Наивный и сентиментальный писатель - Орхан Памук
Первым, кто сделал людскую тягу к вещам и безделушкам неотъемлемой частью ландшафта своих романов, был Бальзак. «Отец Горио», написанный примерно в то же время, что и «Красное и черное», тоже открывается взглядом со стороны на место, где будет происходить действие книги. Однако это не очаровательный маленький городок в долине, как у Стендаля, а пансион, в который мы попадаем, пройдя через садик. Бальзак описывает этот дом во всех подробностях. Внутри мы видим «стулья и кресла, обитые волосяной материей в блестящую и матовую полоску», «круглый стол с доской из чернокрапчатого мрамора», «кофейный сервиз белого фарфора», «две вазы с ветхими букетами искусственных цветов», «щербатые и мутные графины», «стопки толстых фарфоровых тарелок с голубой каймой», «барометр с капуцином», «мерзкие гравюры», «зеленую муравленую печь»[16], – и все это мы воспринимаем не только как описание вещей, среди которых живут персонажи романа, но и как часть души владелицы пансиона, вдовы Воке.

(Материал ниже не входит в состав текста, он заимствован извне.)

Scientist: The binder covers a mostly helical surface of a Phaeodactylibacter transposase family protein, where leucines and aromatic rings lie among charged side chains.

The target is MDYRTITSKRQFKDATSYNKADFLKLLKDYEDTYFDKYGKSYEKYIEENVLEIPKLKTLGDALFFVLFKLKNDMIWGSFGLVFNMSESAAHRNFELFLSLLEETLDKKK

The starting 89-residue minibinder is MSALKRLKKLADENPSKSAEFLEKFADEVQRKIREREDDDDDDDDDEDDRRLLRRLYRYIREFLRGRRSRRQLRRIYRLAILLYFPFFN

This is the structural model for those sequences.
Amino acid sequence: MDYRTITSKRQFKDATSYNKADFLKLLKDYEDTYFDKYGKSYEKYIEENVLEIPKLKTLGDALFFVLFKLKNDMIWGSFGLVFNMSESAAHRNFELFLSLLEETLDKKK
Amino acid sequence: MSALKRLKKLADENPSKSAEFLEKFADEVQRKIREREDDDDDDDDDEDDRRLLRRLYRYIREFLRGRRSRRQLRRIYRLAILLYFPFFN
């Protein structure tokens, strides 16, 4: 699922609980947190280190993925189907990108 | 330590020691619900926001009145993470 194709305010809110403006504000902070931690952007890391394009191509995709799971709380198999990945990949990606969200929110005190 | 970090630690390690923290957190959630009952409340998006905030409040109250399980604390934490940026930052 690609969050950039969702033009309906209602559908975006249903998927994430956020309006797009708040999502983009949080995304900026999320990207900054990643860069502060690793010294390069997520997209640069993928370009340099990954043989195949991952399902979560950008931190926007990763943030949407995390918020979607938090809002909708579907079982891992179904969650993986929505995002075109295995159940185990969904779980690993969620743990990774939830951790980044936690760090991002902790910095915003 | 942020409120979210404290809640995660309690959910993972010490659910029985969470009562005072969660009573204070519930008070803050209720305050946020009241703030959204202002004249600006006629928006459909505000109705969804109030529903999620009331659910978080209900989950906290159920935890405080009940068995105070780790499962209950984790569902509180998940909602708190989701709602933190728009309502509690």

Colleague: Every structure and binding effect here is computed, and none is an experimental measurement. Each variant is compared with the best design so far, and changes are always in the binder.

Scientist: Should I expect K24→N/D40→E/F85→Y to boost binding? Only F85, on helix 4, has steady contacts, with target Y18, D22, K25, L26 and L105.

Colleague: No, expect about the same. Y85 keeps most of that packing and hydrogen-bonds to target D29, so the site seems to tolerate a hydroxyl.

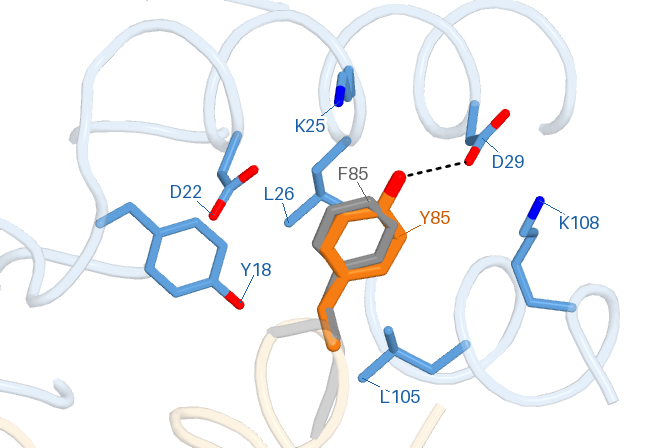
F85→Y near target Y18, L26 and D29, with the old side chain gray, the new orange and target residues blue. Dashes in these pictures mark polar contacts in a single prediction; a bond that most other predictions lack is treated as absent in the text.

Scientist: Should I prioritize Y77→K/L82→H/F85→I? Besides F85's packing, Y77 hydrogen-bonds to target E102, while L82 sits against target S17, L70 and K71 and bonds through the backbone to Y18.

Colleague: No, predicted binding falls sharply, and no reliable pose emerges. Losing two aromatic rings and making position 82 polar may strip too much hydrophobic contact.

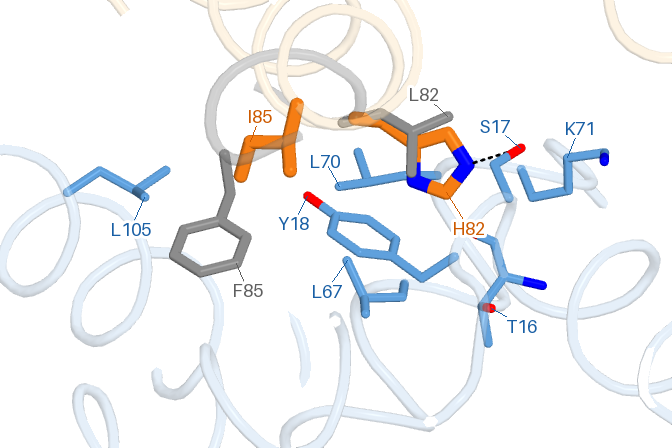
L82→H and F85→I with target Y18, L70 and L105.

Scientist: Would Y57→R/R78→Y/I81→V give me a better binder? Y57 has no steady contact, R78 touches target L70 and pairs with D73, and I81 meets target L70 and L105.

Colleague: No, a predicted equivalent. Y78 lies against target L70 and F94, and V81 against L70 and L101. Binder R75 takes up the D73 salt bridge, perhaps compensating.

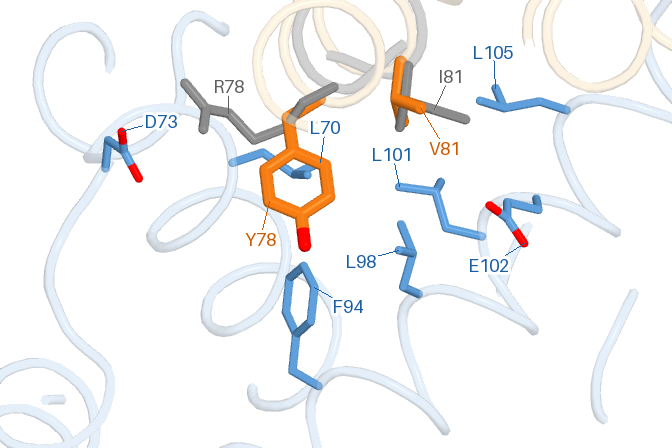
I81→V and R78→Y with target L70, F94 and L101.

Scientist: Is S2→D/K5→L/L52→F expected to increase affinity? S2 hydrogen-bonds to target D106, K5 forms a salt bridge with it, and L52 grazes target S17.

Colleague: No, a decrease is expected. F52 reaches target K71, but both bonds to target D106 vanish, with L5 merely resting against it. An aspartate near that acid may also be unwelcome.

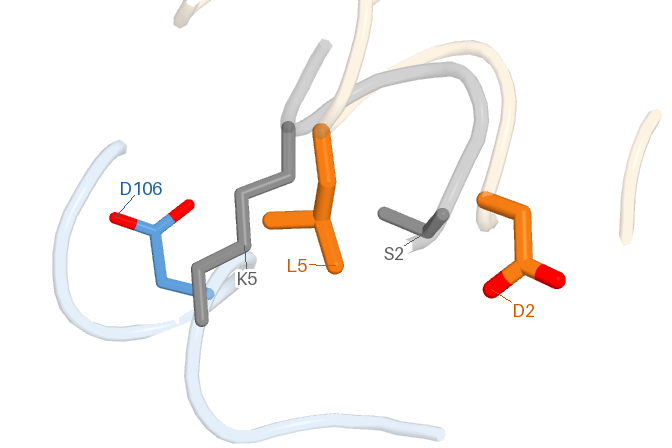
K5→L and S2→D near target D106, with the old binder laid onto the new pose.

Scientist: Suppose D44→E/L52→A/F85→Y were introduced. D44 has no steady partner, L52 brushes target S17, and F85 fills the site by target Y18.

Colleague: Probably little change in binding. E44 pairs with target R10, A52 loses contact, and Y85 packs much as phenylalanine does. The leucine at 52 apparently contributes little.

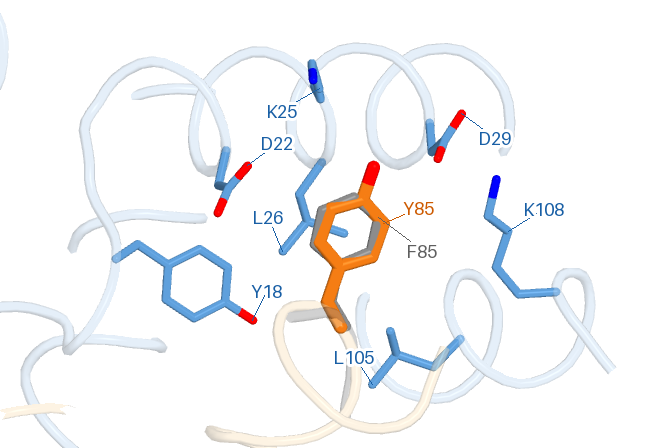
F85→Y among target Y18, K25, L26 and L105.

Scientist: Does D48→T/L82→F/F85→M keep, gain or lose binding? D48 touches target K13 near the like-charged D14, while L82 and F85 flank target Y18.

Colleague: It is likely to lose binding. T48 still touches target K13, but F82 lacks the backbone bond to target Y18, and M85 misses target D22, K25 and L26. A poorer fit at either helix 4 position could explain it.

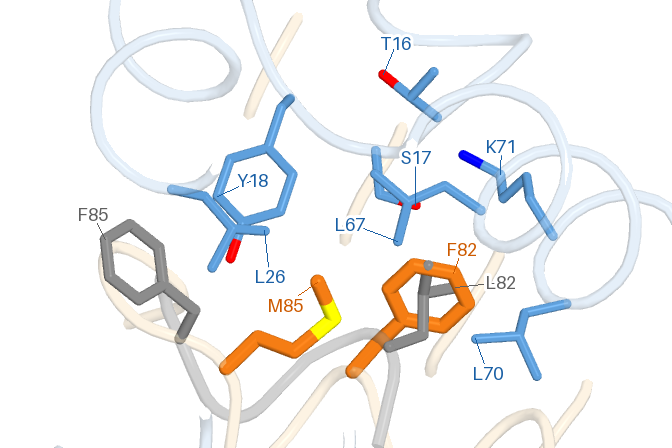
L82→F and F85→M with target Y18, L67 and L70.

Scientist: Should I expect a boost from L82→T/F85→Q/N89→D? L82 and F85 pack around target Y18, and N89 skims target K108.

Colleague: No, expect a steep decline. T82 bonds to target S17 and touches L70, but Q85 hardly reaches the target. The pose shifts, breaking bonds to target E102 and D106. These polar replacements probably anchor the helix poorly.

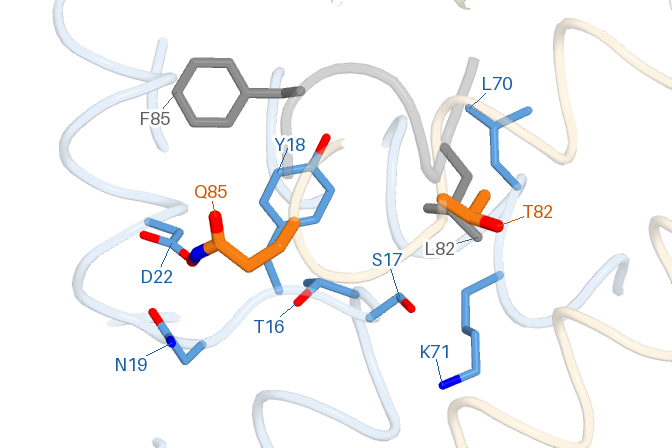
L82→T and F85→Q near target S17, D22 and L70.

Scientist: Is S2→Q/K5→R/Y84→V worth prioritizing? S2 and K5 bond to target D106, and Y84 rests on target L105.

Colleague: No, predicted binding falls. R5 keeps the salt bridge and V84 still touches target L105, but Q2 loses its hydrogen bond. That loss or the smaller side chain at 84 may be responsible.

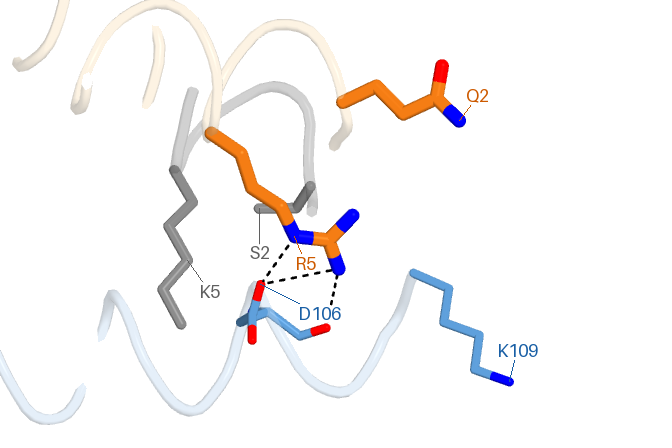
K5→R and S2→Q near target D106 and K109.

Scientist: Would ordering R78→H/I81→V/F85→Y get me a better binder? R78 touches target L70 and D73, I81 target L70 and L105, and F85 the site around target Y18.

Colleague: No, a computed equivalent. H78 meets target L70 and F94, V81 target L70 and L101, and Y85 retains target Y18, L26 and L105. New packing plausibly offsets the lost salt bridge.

Описывая вещи и подмечая детали обстановки, Бальзак подбрасывает читателю, словно сыщику, идущему по следу преступника, улики, позволяющие определить, какое положение в обществе занимает персонаж и каков склад его души. Через тридцать пять лет у Флобера в «Воспитании чувств» уже герои будут оценивать друг друга по вещам, одежде и украшающим комнаты безделушкам.

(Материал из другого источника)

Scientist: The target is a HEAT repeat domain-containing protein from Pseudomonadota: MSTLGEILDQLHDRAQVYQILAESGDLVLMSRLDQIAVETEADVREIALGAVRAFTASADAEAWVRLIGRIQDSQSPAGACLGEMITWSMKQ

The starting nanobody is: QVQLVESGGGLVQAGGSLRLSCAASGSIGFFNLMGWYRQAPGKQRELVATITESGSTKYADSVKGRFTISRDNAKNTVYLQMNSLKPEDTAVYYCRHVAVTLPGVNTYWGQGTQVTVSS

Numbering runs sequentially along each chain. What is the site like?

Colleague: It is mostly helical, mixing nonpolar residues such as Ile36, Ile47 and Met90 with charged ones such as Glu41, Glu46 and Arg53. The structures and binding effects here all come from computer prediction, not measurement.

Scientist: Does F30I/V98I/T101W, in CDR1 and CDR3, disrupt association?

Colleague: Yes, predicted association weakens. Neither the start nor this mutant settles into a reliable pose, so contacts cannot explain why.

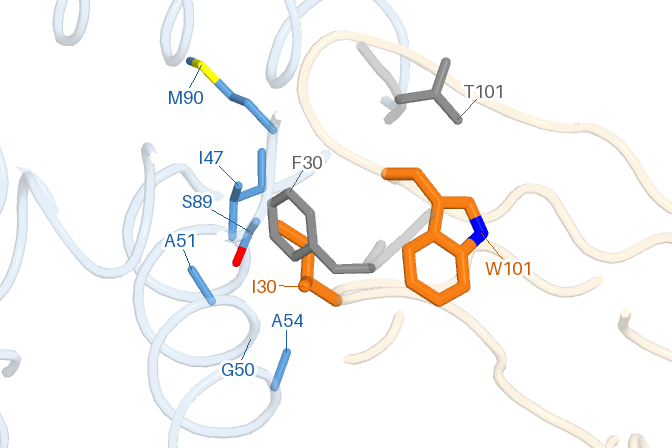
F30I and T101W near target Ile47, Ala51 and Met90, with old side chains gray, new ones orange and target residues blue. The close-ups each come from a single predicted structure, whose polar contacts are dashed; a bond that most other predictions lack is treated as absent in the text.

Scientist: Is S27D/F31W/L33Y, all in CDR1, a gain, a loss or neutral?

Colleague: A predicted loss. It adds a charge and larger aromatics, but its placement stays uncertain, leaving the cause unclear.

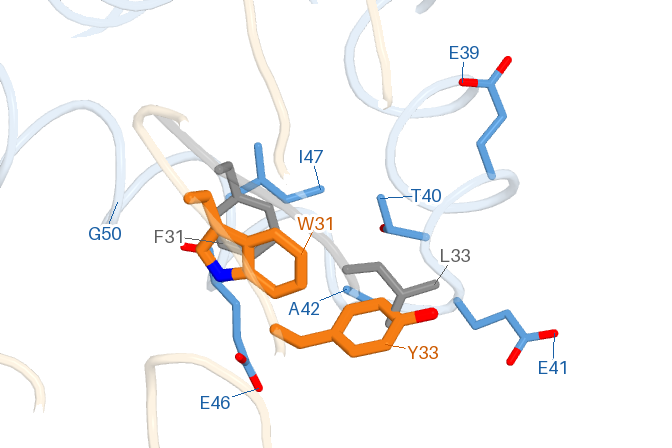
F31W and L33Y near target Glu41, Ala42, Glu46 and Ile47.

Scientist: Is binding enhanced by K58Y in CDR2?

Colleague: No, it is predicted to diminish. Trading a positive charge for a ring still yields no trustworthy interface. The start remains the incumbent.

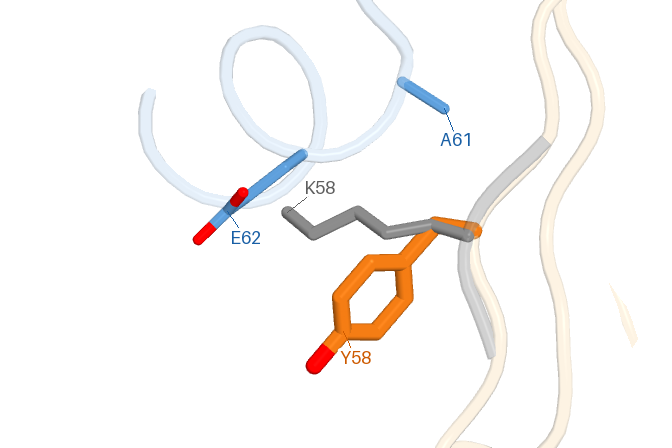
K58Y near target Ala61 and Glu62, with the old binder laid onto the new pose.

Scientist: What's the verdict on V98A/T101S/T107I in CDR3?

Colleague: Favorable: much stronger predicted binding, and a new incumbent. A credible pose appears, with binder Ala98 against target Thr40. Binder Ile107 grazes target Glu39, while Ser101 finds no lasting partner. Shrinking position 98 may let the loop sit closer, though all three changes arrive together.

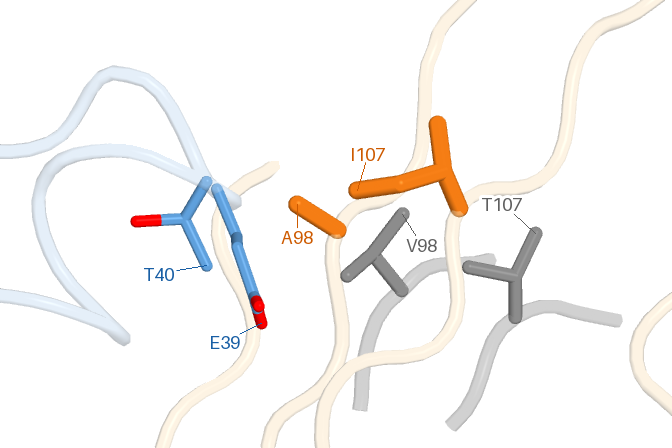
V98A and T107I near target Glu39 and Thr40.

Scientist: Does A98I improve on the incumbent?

«М-ль Ватназ… сняла перчатки и стала рассматривать мебель и безделушки. Словно антиквар, она определяла их настоящую цену. Ему [Фредерику] следовало бы спросить ее совета, тогда они достались бы ему гораздо дешевле. Она хвалила его вкус… Рукава у ней были обшиты кружевами, а лиф зеленого платья был отделан шнурами, как у гусара. Черная тюлевая шляпа с опущенными полями слегка закрывала лоб»[17].
В молодости, когда мне было около двадцати лет, я порой натыкался в западных романах на описания вещей и одежды, о которых ничего не знал из своего ограниченного жизненного опыта; тогда я лез в словари и энциклопедии. Если же и это не помогало моему воображению превратить слова в картинки, я старался увидеть в этих вещах отражение душевного состояния героя и успокаивался, только если это получалось.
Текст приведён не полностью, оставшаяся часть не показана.